Aber dann geschieht etwas. Die Lichter gehen aus. Die Person, die drei Reihen weiter sitzt, schaltet ihr Handy aus. Eine Nachzüglerin huscht zu ihrem Platz. Es gibt einen Moment zu Beginn eines Films in einem abgedunkelten Kino, mit dem das Drücken von Play zu Hause einfach nicht mithalten kann.
Wir sind noch weit entfernt von guter, alter Filmmagie im Kino, aber die Wiedereröffnung in New York City ist ein Lichtblick für Kinobesitzer, deren Geschäft durch den kompletten Stillstand zerstört wurde. AMC Theatres, die größte Kinokette in den USA, konnte im Januar noch einmal die Pleite umgehen. Bei kleineren Unternehmen wie der Kette Alamo Drafthouse (die vergangene Woche Insolvenz anmelden musste) war das Herunterfahren besonders bitter. „Wenn wir nach dieser beispiellosen und unbestimmten Pause wieder öffnen, wird es in einer dramatisch veränderten Welt und in einer Branche sein, die bis ins Mark erschüttert ist“, stand auf der Website im März letzten Jahres.

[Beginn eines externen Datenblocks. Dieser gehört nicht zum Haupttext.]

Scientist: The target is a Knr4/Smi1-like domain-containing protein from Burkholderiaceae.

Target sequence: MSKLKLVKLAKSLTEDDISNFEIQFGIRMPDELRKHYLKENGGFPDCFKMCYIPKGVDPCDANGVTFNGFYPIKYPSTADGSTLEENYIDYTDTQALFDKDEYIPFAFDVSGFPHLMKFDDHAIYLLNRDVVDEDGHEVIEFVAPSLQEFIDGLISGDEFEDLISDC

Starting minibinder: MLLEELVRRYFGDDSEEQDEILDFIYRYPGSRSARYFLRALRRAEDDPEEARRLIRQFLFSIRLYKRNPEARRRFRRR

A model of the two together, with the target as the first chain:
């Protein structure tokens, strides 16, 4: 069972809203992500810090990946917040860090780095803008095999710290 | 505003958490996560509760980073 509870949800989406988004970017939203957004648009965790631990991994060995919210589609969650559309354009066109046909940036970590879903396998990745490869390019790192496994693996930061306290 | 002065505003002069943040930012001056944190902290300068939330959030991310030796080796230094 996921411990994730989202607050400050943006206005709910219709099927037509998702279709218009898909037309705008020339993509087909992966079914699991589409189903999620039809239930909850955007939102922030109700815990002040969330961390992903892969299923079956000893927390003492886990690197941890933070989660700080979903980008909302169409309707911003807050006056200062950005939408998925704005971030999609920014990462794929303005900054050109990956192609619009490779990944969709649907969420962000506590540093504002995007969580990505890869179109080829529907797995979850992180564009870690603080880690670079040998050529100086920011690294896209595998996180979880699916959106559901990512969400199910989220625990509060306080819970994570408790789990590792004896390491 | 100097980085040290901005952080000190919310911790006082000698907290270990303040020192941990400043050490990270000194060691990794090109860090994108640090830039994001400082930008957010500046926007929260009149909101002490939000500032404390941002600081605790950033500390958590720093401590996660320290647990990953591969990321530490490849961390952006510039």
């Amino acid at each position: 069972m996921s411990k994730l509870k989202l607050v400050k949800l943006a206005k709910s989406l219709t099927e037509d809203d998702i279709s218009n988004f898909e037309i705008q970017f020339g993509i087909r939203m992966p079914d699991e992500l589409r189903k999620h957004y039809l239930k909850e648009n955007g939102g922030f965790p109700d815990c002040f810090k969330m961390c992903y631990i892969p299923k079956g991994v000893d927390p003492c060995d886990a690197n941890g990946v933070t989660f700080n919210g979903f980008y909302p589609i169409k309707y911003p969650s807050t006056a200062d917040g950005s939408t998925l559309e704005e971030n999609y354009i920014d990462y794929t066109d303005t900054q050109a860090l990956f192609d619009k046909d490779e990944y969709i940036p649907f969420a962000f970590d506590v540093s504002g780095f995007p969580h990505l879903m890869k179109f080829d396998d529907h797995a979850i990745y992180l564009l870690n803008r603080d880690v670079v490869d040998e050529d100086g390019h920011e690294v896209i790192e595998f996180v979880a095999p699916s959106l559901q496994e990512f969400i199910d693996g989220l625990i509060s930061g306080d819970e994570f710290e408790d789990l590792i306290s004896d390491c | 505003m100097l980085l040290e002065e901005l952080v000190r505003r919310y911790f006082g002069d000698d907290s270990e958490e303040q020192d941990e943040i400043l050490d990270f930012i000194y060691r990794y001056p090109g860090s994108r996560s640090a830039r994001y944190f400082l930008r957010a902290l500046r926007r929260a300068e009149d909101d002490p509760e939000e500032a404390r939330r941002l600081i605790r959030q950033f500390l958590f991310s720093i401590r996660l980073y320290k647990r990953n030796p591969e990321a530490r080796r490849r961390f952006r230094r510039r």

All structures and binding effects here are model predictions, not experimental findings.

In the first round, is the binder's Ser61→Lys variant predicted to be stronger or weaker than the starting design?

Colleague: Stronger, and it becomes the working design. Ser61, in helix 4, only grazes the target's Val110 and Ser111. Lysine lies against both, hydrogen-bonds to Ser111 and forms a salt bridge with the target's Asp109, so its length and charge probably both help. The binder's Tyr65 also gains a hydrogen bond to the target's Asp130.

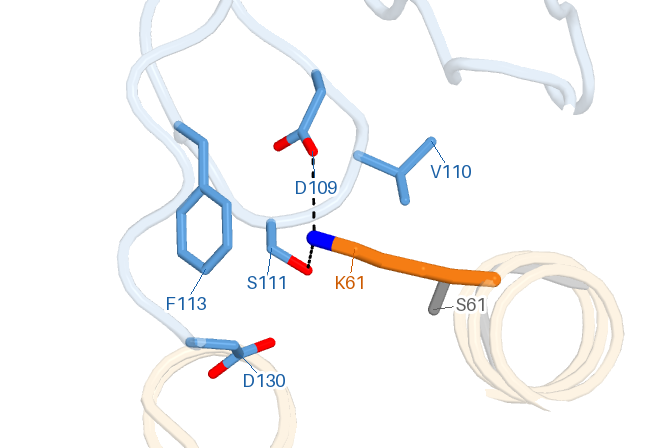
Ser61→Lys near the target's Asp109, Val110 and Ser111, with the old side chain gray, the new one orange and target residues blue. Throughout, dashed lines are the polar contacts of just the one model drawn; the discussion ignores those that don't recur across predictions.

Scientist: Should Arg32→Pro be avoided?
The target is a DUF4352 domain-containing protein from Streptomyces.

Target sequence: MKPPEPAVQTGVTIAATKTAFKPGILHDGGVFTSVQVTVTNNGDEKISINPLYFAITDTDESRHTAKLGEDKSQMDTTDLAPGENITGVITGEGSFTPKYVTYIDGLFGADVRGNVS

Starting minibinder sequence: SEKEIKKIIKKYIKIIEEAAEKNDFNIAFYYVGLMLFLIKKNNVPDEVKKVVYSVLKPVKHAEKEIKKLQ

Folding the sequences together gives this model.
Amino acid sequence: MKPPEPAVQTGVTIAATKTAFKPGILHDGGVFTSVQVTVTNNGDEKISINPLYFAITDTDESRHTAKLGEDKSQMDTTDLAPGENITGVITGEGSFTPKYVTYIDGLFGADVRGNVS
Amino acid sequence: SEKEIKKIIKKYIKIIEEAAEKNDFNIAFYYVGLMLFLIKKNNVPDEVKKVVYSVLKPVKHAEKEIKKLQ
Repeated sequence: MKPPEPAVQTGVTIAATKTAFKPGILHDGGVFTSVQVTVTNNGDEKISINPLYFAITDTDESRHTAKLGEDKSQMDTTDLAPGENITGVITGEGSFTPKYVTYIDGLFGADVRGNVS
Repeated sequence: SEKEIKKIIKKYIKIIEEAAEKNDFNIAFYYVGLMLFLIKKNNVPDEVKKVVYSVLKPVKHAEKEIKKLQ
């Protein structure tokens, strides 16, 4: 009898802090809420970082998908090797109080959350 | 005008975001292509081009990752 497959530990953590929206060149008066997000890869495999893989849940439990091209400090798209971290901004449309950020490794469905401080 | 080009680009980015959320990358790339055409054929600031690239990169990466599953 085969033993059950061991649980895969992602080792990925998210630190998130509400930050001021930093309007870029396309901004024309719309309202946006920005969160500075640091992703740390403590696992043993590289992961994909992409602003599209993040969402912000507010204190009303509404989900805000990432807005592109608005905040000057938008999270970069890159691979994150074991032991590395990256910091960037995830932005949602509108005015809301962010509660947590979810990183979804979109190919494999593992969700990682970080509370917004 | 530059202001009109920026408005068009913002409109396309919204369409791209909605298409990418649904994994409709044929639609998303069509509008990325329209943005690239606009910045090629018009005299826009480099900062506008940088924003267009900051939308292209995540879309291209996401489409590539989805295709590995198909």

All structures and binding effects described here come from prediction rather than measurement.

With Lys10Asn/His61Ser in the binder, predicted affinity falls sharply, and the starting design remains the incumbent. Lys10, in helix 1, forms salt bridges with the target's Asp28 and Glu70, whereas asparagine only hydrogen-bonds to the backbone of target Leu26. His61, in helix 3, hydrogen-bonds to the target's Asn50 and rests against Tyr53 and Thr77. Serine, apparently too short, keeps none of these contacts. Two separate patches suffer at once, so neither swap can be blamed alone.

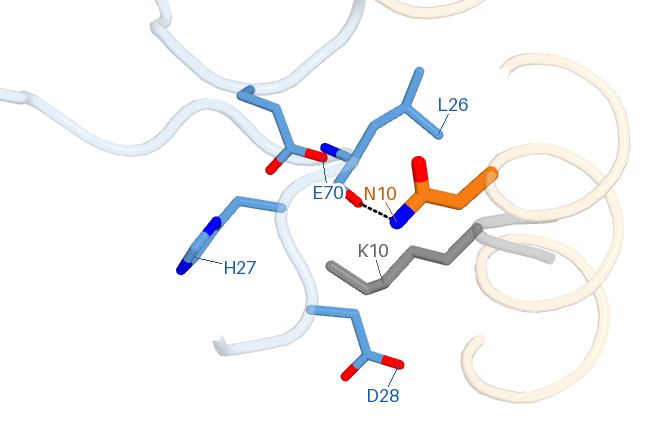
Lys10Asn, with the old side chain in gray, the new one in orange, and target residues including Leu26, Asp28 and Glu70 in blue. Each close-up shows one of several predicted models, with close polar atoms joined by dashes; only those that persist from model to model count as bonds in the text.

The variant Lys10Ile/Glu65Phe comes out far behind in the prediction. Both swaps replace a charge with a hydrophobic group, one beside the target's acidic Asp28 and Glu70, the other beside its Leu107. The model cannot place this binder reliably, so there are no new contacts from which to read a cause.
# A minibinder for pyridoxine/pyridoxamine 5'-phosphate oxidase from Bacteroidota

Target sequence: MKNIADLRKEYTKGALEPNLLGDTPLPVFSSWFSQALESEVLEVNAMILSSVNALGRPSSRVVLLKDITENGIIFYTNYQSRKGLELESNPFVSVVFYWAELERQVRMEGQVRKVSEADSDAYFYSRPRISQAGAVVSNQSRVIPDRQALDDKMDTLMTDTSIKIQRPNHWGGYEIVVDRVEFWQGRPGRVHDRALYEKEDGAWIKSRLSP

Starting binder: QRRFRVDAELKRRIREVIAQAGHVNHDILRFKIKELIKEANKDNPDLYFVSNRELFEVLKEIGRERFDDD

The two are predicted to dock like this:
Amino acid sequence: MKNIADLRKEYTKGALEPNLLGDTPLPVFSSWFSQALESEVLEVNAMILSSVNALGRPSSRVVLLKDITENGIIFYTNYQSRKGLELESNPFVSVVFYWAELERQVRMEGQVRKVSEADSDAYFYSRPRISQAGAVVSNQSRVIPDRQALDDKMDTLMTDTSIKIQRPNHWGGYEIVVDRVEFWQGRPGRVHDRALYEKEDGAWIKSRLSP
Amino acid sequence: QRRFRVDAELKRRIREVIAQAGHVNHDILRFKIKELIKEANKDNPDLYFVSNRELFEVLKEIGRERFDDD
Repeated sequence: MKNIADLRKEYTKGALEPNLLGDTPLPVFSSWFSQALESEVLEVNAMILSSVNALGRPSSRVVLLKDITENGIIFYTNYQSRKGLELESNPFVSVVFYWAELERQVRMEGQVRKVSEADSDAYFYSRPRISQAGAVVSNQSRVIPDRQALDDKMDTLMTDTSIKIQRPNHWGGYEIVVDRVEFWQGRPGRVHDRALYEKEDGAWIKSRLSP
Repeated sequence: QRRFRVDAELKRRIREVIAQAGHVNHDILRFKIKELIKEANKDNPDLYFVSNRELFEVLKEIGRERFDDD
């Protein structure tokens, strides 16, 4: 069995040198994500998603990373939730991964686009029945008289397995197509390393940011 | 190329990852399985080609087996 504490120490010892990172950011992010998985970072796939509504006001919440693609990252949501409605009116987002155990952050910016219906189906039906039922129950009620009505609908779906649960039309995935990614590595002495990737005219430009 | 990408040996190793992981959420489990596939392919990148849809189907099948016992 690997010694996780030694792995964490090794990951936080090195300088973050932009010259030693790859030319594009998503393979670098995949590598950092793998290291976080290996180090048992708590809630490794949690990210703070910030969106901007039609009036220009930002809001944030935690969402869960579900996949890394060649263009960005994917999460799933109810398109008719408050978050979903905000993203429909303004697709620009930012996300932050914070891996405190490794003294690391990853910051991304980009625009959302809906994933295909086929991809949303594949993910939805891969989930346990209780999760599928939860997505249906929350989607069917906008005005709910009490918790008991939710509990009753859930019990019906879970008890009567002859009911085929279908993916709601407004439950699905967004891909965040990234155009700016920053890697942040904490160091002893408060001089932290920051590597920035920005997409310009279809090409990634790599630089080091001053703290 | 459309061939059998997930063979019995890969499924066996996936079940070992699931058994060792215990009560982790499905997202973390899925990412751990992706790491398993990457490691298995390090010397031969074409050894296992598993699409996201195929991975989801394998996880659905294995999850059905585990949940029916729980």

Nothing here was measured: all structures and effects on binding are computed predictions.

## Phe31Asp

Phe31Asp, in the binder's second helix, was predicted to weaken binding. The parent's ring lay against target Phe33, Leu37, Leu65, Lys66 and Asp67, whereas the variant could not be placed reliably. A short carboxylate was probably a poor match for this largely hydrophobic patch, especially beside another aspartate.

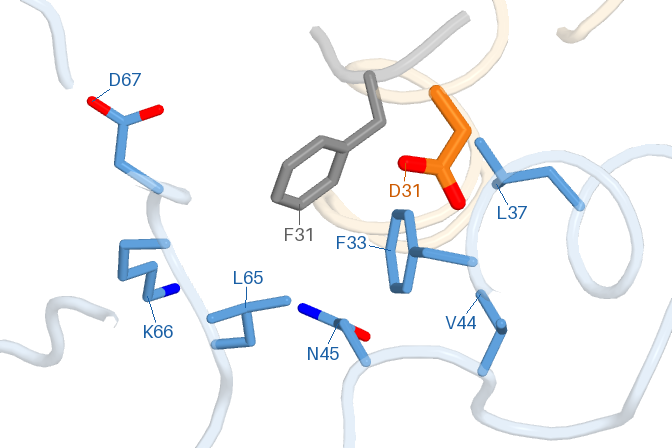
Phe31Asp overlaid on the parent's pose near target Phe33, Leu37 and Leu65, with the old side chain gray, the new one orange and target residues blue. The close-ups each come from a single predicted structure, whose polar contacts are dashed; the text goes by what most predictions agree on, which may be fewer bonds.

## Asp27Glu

Und die Welt hat sich durchaus verändert in Abwesenheit der Kinos – und damit auch die Art und Weise, wie wir Filme schauen. Große Hollywood-Studios haben ihre Blockbuster-Starts verschoben oder geben sie direkt für das Streaming frei. Das war bis dato unvorstellbar. Wir haben das Glück, in einer Zeit zu leben, in der Tausende von Filmen auf Knopfdruck auf unseren Fernsehern und Computern verfügbar sind. Und sicher, es ist schön, in der Lage zu sein, eine Pause einzulegen und aufs Klo zu rennen. Trotzdem gibt es einige Dinge, die das Heimkino nicht replizieren kann, einschließlich einiger Aspekte des Kinobesuchs, die diese Autorin bis Anfang März vergangenen Jahres für selbstverständlich hielt: sich in einer Leinwand verlieren; ein Klang, der nicht aus einem Laptop kommt, sondern den ganzen Raum ausfüllt; einfach mal das Handy für einige Stunden bei Seite legen; das Knistern von Popcorn ein paar Reihen weiter und sogar das laute Rumpeln der New Yorker U-Bahn, über das sich sonst alle mokieren.